One insight that popped up in those very quiet moments was that there will always be things that don’t go the way you plan them. Those are the times God has the last laugh. I went through enough chin deep, medical crises with my husband where I could do nothing not to remember that well. There are plenty of platitudes that say “don’t let anything take away your power’. On its face, it seems true but the real truth is that many times ‘something’ can take away power, just not the real, soul-deep kind. The power to watch watch shows I wanted, surf the net and have long chats with my friends can disappear for a time, but not the power I’ve learned is in me. Albert Camus once said “In the midst of winter, I found in me an invincible summer”. Your true power is found in times when you decide to pick your battles and when you make some damn lemonade from the lemons you’ve been handed.
So why would I want lemonade on a snow day? I didn’t. I just knew that I could either seethe all day, pacing like a caged tiger, or change the agenda. Knowing the hours would stretch ahead of me, as snow blew relentlessly outside my windows, I channeled Pollyanna to create a new menu of things that didn’t involve the cable monster.

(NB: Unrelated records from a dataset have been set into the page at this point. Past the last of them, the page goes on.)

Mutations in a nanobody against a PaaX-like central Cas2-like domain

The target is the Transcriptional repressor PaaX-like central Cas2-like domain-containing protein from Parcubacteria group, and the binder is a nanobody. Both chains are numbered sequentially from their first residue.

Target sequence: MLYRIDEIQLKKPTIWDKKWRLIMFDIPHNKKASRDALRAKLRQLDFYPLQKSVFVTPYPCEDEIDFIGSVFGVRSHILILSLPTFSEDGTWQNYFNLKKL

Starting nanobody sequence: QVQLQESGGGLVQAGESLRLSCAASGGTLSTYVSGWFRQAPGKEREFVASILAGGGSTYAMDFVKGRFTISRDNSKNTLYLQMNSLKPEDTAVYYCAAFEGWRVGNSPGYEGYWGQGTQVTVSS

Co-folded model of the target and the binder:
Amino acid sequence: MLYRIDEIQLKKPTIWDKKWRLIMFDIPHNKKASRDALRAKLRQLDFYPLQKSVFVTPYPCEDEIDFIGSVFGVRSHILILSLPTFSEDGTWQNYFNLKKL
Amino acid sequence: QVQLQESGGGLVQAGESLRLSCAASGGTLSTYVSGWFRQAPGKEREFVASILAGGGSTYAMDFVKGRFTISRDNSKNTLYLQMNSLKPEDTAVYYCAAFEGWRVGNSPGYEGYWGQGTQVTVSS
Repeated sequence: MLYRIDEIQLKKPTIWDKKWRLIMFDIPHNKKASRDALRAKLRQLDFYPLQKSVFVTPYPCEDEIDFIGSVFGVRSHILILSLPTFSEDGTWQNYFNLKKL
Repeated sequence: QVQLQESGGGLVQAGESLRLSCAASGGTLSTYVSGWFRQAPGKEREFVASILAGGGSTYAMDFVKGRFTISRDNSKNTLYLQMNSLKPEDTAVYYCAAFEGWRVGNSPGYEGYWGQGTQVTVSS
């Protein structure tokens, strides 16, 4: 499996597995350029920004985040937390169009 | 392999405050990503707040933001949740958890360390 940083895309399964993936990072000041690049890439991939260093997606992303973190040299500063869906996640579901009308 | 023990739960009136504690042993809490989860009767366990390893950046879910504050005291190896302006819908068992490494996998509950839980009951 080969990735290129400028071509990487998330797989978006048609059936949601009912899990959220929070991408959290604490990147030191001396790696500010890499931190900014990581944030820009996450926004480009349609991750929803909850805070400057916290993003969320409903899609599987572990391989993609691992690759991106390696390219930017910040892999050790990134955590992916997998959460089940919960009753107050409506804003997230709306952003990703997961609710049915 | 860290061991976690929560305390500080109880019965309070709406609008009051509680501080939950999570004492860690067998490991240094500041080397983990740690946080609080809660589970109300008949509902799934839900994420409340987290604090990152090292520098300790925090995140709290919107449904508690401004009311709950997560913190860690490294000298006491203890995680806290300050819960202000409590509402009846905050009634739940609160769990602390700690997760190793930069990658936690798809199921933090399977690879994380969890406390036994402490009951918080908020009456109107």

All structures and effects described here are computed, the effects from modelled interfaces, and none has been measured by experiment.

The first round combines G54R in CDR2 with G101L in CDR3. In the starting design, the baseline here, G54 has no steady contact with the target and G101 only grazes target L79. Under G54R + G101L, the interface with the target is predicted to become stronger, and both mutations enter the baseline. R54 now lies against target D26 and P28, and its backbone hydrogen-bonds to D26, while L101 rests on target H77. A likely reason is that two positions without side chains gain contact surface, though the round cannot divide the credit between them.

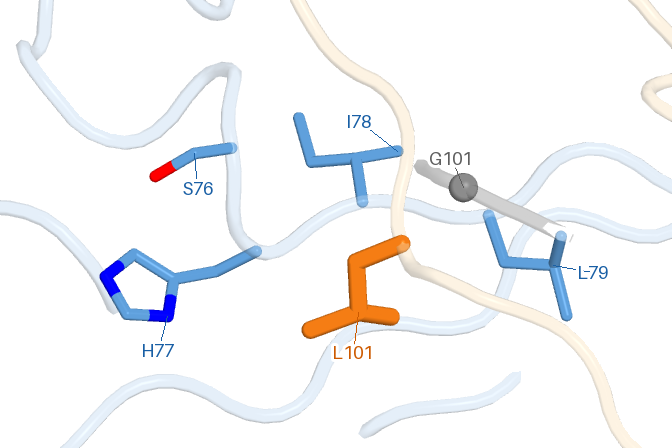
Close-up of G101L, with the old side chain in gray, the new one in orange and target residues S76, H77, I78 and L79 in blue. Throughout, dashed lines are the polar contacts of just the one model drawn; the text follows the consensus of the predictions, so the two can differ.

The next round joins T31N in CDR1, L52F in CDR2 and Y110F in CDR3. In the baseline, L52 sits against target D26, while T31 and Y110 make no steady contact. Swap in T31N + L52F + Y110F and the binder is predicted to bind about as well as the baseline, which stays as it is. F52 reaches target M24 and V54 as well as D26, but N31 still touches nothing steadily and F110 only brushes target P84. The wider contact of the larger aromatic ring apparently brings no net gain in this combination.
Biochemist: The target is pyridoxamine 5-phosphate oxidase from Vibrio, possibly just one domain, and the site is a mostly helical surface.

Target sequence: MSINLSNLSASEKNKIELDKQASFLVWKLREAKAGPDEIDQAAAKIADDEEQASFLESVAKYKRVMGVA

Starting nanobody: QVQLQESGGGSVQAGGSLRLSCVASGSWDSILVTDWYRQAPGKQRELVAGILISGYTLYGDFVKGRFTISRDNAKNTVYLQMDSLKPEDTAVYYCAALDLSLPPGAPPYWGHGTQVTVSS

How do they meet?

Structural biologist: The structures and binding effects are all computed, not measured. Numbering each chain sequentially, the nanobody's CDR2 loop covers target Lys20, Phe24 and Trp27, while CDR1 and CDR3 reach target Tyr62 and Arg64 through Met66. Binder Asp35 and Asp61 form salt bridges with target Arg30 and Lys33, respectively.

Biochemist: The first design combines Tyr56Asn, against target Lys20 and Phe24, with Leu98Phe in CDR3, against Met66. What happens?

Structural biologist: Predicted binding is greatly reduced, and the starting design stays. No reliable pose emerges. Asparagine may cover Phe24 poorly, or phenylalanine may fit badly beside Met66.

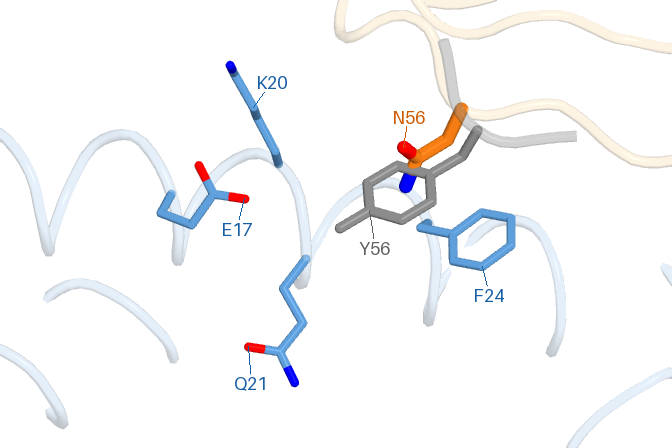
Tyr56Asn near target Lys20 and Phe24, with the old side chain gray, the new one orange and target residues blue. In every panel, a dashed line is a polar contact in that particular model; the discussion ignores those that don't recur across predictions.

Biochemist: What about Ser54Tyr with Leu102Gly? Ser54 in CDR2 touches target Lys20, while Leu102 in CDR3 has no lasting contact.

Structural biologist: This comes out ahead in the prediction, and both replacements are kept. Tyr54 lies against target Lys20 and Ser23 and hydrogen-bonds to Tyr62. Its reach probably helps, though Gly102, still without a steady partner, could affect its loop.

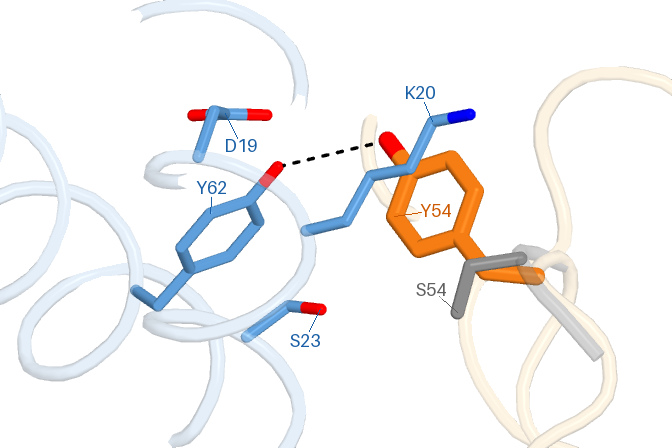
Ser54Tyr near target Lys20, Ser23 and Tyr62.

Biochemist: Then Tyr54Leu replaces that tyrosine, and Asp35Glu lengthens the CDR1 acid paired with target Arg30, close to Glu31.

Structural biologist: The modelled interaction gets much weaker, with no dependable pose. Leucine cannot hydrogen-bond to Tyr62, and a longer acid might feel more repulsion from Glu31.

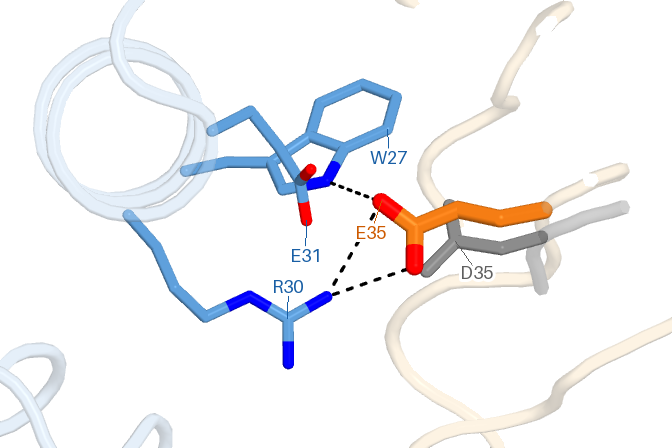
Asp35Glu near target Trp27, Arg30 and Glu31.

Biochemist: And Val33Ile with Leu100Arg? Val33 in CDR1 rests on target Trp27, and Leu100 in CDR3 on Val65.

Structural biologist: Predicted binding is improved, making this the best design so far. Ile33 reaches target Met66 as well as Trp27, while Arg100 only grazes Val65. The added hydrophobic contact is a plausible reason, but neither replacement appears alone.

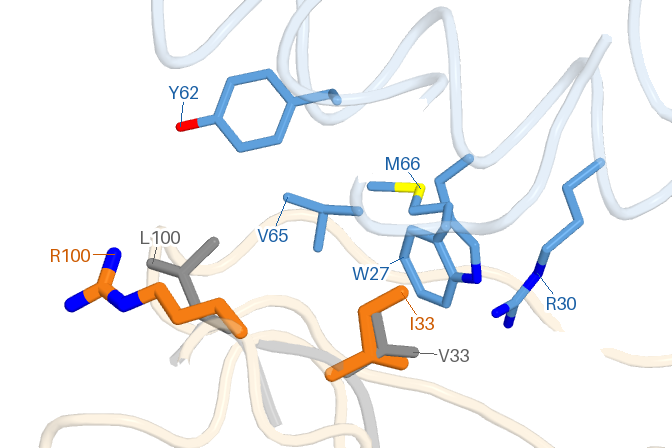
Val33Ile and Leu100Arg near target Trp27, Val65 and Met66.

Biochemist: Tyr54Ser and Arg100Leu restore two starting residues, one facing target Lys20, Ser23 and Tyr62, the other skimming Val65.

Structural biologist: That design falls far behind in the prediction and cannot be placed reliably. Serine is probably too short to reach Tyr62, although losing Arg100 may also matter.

First steps was to make my version of cold day lemonade —a decadent cup of marshmallow-stuffed hot chocolate. Mmmm. That warm comfort went well with a blazing fire, well the kind of gas fired flame you click on with a remote. (I KNEW there was a reason I treated myself to a fireplace redo!) I dragged out a few stacks of magazines I complained that I never had time to read – and did. Then there was the issue of not watching tv that I solved in part with a stealthily unearthed dvd on Ellis Island I somehow had never seen. Jazzed by the realization that cable had no control over my blu-ray, I popped in an after supper movie that sat happily in its signature red Netflix envelope waiting to be noticed. Voila!
So what did this day teach me? We all do less reading and more watching. Wifi is king; long live the king. Even as a book I was in the midst of reading rested on my nightable, I wrung my hands about missing TV, even the news. (Note to self: Buy a radio) But the most profound realization came from Helen Keller, who had a heck of a lot more to legitimately complain about. “I cried because I had no shoes,” she said “until I met a man who had no feet”. Whoa . That certainly is enough to silence anyone’s whining about a lack of cable, while safely nested in a cozy home, with yes, plenty of milk, bread and eggs.
Getting through long, long snowy days, with none of the accouterments of connected modern life, is a sentence – but not a permanent one. Considering the things we’ve already survived, it’s certainly nothing we can’t handle. Eventually snow recedes; cable comes back, which is more than we can say about the people we’ve lost. Except for illness and death, the most important takeaway from my AWOL stint from cable is that there are people in this world who would love to have my bad days.